Aim of the exercise:
If a line comes after the one containing "## Variant 1: Y99->L", leave it out; copy every line before it, and that line too, exactly as written, starting from the first line of the entries.

Provided material:

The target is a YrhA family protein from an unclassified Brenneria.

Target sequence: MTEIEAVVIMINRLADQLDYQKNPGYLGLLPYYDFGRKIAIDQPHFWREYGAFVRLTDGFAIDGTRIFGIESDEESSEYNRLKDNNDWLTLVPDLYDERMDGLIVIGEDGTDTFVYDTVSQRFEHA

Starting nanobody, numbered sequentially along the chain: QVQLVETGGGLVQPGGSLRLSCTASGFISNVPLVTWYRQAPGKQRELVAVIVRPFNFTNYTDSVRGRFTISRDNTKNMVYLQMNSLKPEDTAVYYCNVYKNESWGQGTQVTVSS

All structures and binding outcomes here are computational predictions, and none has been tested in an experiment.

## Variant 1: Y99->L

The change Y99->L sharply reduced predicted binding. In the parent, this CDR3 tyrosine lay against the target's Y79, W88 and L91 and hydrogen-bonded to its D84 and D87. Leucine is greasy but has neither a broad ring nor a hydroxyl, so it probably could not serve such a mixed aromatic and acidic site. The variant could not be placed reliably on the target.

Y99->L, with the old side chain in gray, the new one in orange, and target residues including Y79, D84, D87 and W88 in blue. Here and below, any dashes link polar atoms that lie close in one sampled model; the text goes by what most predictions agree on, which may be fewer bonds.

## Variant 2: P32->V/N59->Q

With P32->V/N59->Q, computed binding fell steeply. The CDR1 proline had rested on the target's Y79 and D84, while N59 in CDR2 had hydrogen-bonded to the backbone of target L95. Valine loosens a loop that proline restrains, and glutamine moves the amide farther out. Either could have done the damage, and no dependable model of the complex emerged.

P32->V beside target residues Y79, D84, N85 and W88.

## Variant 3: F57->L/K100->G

Solution:
The target is a YrhA family protein from an unclassified Brenneria.

Target sequence: MTEIEAVVIMINRLADQLDYQKNPGYLGLLPYYDFGRKIAIDQPHFWREYGAFVRLTDGFAIDGTRIFGIESDEESSEYNRLKDNNDWLTLVPDLYDERMDGLIVIGEDGTDTFVYDTVSQRFEHA

Starting nanobody, numbered sequentially along the chain: QVQLVETGGGLVQPGGSLRLSCTASGFISNVPLVTWYRQAPGKQRELVAVIVRPFNFTNYTDSVRGRFTISRDNTKNMVYLQMNSLKPEDTAVYYCNVYKNESWGQGTQVTVSS

All structures and binding outcomes here are computational predictions, and none has been tested in an experiment.

## Variant 1: Y99->L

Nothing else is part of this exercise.